A ascensão das ferramentas de inteligência artificial (IA) inaugurou uma era sem precedentes na disseminação de conteúdo digital, exigindo um nível elevado de ceticismo. Rostos e vozes indistinguíveis dos originais, mas portadores de informações questionáveis, tornaram-se uma realidade diária. Profissionais da checagem de fatos são unânimes: a desconfiança é mais vital do que nunca diante da capacidade da IA de gerar e espalhar falsidades em escala global.
A Nova Frente da Desinformação Global
Essa preocupante realidade foi detalhada em um levantamento recente, intitulado 'O impacto da IA no Fact-checking Global', conduzido pela Agência Lupa. O estudo analisou 1.294 verificações profissionais em mais de dez idiomas, revelando a dimensão do problema. Um dado alarmante é que 81,2% dos casos de desinformação impulsionados por IA surgiram nos últimos dois anos, entre janeiro de 2024 e março de 2026, com eleições, conflitos armados e golpes sendo os temas mais explorados. Cristina Tardáguila, gerente de inovação e formação da Agência Lupa, enfatiza que a IA tem redefinido o cenário da desinformação, sendo raramente empregada para promover conteúdos verídicos.
O volume de checagens que identificaram mentiras geradas por IA disparou de 160 casos em 2023 para um projetado de 578 em 2025, com 205 verificações já registradas até março de 2024. Isso indica uma transição do uso pontual da IA para a manipulação de conteúdo para sua integração permanente no ecossistema da desinformação digital.

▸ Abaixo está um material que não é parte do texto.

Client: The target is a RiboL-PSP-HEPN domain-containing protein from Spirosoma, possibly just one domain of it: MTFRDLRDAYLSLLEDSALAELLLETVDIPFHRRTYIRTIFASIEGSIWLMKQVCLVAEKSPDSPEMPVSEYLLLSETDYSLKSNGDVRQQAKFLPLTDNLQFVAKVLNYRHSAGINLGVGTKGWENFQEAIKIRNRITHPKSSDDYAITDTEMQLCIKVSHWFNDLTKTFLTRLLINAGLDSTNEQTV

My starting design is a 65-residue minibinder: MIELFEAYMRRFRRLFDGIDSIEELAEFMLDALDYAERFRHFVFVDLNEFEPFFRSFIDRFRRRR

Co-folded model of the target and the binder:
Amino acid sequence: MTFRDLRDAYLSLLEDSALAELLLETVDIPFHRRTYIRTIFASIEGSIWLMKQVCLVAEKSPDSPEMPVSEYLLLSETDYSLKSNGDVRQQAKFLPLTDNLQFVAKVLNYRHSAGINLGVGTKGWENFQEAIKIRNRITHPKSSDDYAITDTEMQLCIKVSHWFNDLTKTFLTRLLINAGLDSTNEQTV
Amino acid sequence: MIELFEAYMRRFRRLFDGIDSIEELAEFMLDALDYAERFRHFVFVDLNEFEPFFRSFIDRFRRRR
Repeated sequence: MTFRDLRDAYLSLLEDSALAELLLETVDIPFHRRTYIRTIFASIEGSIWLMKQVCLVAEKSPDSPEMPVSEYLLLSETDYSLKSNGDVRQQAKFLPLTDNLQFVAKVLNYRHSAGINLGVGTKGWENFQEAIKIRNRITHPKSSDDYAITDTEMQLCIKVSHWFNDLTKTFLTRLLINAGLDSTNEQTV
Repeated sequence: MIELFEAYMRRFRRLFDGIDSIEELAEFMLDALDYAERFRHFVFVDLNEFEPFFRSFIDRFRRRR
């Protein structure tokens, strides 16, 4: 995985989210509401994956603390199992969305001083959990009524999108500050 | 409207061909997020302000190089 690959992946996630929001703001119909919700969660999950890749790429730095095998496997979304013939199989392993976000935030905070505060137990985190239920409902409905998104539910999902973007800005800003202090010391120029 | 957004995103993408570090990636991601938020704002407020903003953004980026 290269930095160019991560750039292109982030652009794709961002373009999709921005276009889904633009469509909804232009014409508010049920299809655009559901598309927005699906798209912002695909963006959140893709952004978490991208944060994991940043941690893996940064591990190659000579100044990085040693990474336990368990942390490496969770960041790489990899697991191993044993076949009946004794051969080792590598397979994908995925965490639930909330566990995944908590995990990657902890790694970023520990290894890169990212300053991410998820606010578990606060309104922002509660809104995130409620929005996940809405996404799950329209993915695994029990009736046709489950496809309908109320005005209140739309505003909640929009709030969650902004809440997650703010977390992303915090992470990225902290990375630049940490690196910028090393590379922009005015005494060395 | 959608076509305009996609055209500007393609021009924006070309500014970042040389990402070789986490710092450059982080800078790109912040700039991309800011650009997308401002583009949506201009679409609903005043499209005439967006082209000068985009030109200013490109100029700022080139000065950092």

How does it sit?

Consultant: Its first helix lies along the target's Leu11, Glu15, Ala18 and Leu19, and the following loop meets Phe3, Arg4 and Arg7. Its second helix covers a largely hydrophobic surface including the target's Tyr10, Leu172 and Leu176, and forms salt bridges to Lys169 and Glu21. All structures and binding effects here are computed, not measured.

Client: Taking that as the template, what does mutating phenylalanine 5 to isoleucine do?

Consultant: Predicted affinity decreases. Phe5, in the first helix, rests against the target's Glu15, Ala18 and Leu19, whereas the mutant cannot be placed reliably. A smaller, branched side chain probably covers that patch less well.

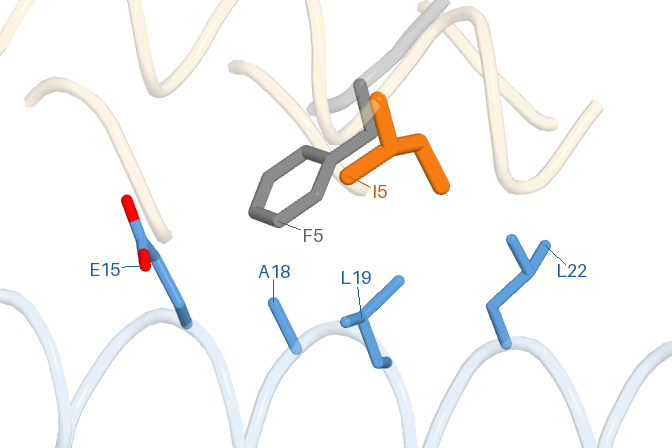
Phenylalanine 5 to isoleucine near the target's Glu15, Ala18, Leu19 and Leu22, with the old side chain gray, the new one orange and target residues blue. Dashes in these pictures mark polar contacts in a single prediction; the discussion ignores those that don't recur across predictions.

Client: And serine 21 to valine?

A Ameaça às Democracias e o Impacto Eleitoral
A desinformação com IA não se limita a vídeos sofisticados. Ela se manifesta em áudios curtos, fotografias e textos, chegando ao público em múltiplos formatos. Uma das maiores apreensões reside no uso dessas tecnologias durante os períodos eleitorais em todo o mundo, com potencial para corroer os fundamentos democráticos. A pesquisadora menciona o cenário eleitoral crucial em nações como Brasil, Estados Unidos, Peru, Costa Rica e Colômbia, onde eleitores e checadores serão confrontados com uma 'enxurrada de conteúdos com IA', muitos dos quais com alta probabilidade de serem falsidades.
O estudo da Lupa, focado em recortes linguísticos em vez de geográficos, demonstrou a amplitude global do problema. Foram identificados 427 casos de desinformação por IA e 'deepfakes' em inglês, 198 em espanhol e 111 em português, evidenciando a disseminação transversal do fenômeno em diferentes culturas e regiões do planeta.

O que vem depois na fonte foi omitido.